### Task statement
Exactly as written, restate the material below from its first line through the line containing "Structure prediction before", and stop there.

Dataset excerpts Start Marker

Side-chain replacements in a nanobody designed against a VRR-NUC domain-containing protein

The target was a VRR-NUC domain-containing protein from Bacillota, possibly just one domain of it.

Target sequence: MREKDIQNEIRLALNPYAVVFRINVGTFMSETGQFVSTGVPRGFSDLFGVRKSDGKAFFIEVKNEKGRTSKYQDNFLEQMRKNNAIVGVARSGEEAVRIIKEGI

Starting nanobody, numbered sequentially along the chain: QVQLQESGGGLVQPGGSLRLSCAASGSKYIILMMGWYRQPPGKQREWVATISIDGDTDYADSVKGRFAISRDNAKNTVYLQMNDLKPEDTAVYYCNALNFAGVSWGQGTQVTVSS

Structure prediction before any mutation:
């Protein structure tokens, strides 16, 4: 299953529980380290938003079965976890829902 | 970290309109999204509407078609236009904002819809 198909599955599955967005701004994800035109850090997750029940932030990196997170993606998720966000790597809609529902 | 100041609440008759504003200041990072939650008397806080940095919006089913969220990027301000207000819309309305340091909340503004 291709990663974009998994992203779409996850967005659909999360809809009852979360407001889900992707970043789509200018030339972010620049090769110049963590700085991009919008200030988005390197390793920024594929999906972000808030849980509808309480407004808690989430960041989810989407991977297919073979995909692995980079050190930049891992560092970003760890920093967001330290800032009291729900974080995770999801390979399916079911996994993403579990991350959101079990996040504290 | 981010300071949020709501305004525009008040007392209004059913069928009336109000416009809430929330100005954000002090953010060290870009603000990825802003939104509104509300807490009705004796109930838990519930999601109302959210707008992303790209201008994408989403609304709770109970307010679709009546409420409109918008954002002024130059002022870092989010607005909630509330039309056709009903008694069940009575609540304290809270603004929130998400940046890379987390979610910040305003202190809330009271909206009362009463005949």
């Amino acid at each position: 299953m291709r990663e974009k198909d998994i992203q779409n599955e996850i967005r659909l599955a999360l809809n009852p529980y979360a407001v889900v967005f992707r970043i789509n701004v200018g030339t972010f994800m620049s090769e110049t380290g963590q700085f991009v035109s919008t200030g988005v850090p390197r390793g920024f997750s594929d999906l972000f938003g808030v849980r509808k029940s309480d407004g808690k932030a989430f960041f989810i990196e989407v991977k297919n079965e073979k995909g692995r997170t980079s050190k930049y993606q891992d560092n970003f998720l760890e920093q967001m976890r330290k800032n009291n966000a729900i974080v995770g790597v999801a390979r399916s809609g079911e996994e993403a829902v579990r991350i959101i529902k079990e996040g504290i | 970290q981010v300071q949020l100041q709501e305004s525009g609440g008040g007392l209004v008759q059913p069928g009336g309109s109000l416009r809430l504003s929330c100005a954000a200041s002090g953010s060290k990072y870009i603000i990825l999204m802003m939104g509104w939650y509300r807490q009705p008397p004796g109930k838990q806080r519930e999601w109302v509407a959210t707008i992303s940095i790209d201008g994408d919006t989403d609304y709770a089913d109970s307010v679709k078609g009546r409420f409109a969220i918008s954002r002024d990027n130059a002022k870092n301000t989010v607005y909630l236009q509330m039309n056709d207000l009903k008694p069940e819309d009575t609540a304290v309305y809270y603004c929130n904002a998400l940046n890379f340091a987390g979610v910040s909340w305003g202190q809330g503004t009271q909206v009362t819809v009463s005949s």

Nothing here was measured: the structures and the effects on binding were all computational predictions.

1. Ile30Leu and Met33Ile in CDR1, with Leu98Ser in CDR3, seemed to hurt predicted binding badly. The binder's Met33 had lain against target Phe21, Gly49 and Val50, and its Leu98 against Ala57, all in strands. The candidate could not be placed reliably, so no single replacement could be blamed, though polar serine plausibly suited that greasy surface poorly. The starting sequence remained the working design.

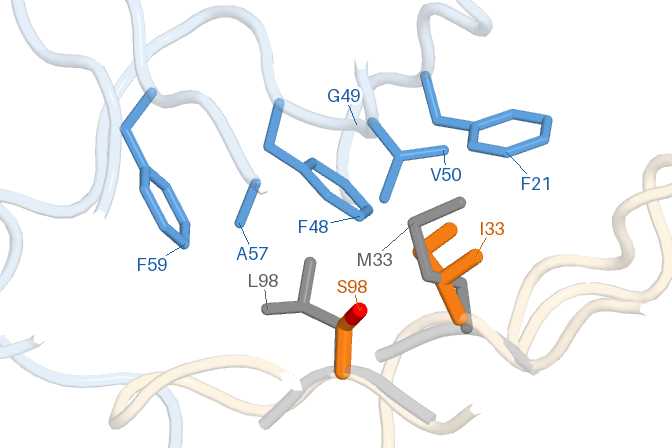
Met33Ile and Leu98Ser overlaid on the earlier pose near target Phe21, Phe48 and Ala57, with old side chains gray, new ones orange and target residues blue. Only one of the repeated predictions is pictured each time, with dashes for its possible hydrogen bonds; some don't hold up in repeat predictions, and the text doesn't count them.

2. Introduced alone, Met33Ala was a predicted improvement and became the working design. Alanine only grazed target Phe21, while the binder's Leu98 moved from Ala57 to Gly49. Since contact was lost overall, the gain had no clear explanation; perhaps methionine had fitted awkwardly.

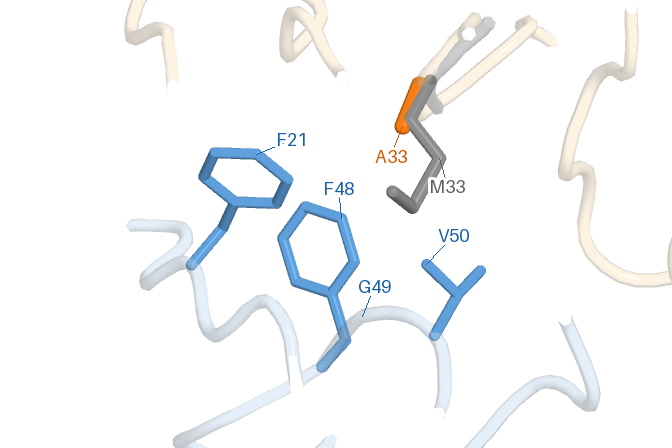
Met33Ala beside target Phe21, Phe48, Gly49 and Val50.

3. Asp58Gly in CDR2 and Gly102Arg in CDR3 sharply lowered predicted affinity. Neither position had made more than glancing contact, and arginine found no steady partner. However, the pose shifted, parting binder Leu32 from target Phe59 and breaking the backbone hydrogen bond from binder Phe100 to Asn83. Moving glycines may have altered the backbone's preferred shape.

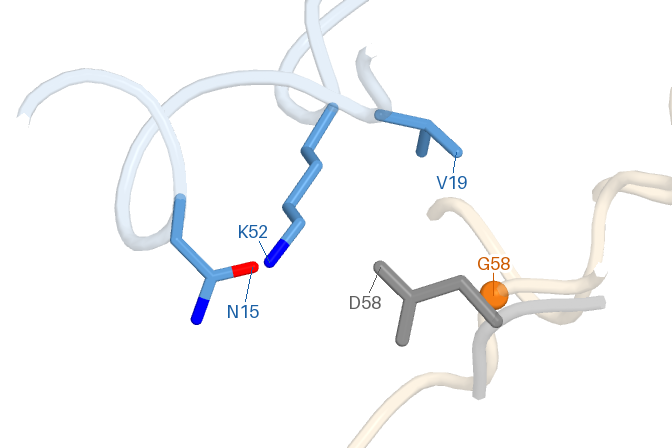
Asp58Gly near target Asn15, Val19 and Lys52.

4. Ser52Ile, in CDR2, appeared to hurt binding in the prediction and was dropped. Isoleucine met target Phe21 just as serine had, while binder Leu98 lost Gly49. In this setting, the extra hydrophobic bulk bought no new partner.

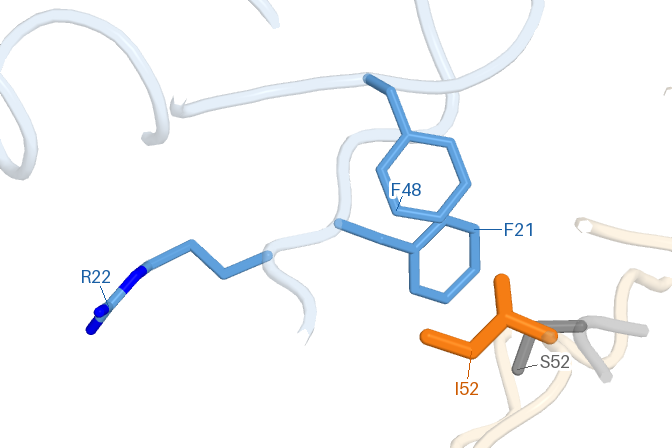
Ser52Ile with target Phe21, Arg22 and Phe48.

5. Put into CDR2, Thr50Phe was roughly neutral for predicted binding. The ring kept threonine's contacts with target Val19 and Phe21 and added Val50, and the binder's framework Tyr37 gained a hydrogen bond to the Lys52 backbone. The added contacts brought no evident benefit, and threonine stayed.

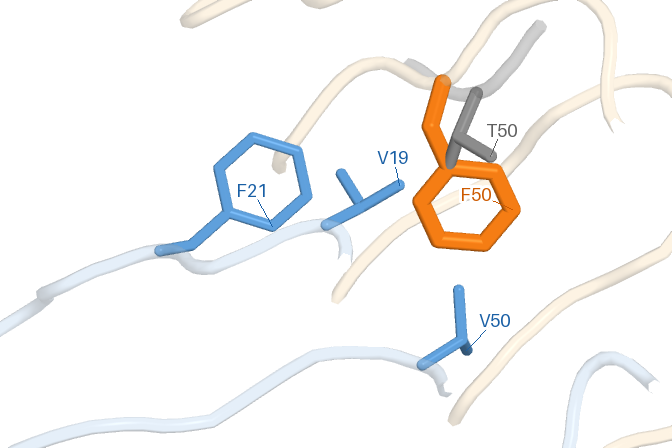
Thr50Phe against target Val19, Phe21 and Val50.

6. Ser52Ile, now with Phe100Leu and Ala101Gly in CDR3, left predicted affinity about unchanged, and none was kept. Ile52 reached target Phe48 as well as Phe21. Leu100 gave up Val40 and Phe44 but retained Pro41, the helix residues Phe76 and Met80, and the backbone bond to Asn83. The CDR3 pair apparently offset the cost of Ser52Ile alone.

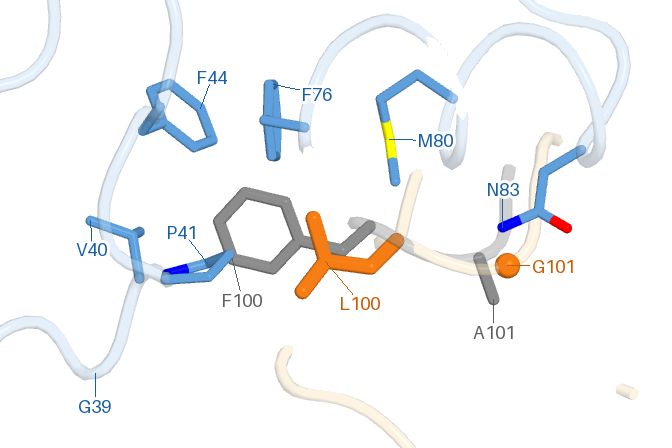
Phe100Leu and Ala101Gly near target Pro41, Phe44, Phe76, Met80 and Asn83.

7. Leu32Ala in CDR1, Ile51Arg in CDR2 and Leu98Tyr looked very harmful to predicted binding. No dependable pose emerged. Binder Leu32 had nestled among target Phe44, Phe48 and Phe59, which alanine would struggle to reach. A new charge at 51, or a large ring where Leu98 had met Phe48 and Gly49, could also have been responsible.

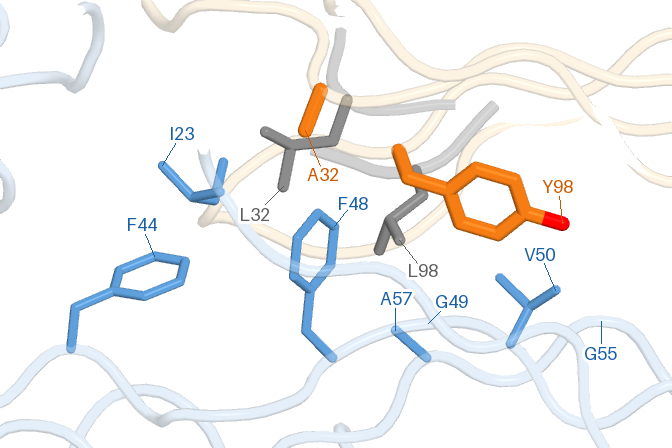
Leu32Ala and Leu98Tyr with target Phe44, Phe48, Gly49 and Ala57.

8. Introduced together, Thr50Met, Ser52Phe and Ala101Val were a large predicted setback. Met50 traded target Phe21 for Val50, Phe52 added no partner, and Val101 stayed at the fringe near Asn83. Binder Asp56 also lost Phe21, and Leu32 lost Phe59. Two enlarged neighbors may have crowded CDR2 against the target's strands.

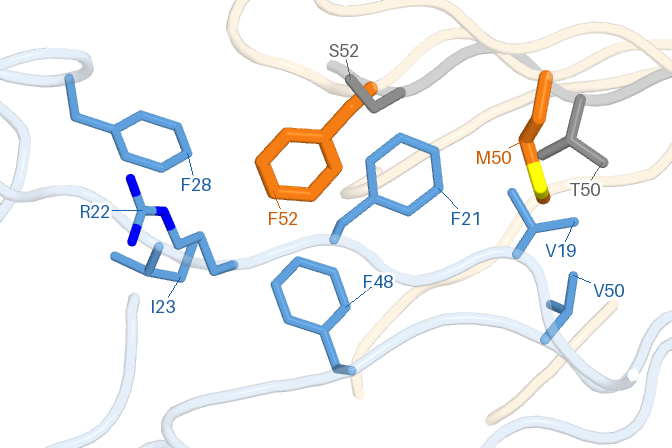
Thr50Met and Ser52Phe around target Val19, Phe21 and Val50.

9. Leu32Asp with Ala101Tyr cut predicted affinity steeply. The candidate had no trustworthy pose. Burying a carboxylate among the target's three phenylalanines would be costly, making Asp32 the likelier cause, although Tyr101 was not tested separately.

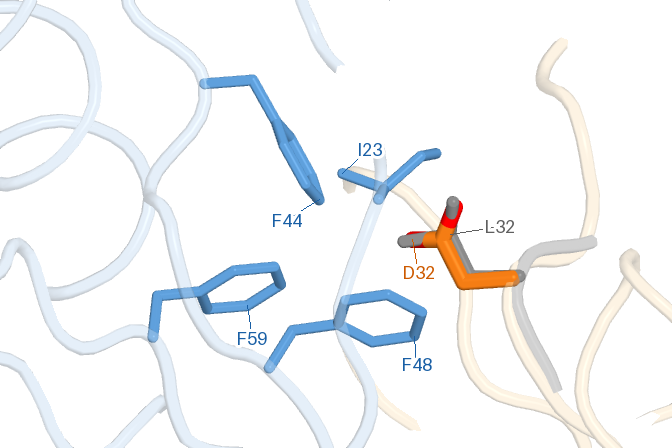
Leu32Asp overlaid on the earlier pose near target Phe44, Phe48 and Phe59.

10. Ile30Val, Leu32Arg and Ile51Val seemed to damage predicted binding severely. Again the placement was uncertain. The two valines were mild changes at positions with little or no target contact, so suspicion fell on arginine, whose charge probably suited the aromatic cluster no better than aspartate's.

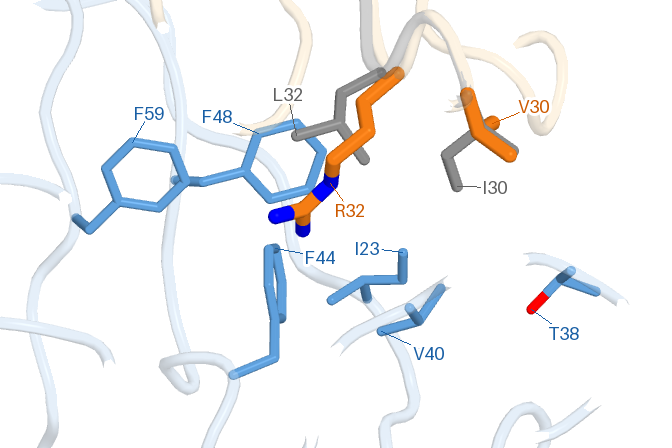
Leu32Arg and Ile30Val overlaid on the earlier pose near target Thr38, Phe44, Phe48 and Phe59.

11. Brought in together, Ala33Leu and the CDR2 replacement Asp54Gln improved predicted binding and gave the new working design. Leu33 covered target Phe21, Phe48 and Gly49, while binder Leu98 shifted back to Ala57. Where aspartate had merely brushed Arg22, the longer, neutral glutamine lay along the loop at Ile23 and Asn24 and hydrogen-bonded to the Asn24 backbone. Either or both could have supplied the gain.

Dataset excerpts End Marker

### Written answer
Side-chain replacements in a nanobody designed against a VRR-NUC domain-containing protein

The target was a VRR-NUC domain-containing protein from Bacillota, possibly just one domain of it.

Target sequence: MREKDIQNEIRLALNPYAVVFRINVGTFMSETGQFVSTGVPRGFSDLFGVRKSDGKAFFIEVKNEKGRTSKYQDNFLEQMRKNNAIVGVARSGEEAVRIIKEGI

Starting nanobody, numbered sequentially along the chain: QVQLQESGGGLVQPGGSLRLSCAASGSKYIILMMGWYRQPPGKQREWVATISIDGDTDYADSVKGRFAISRDNAKNTVYLQMNDLKPEDTAVYYCNALNFAGVSWGQGTQVTVSS

Structure prediction before any mutation:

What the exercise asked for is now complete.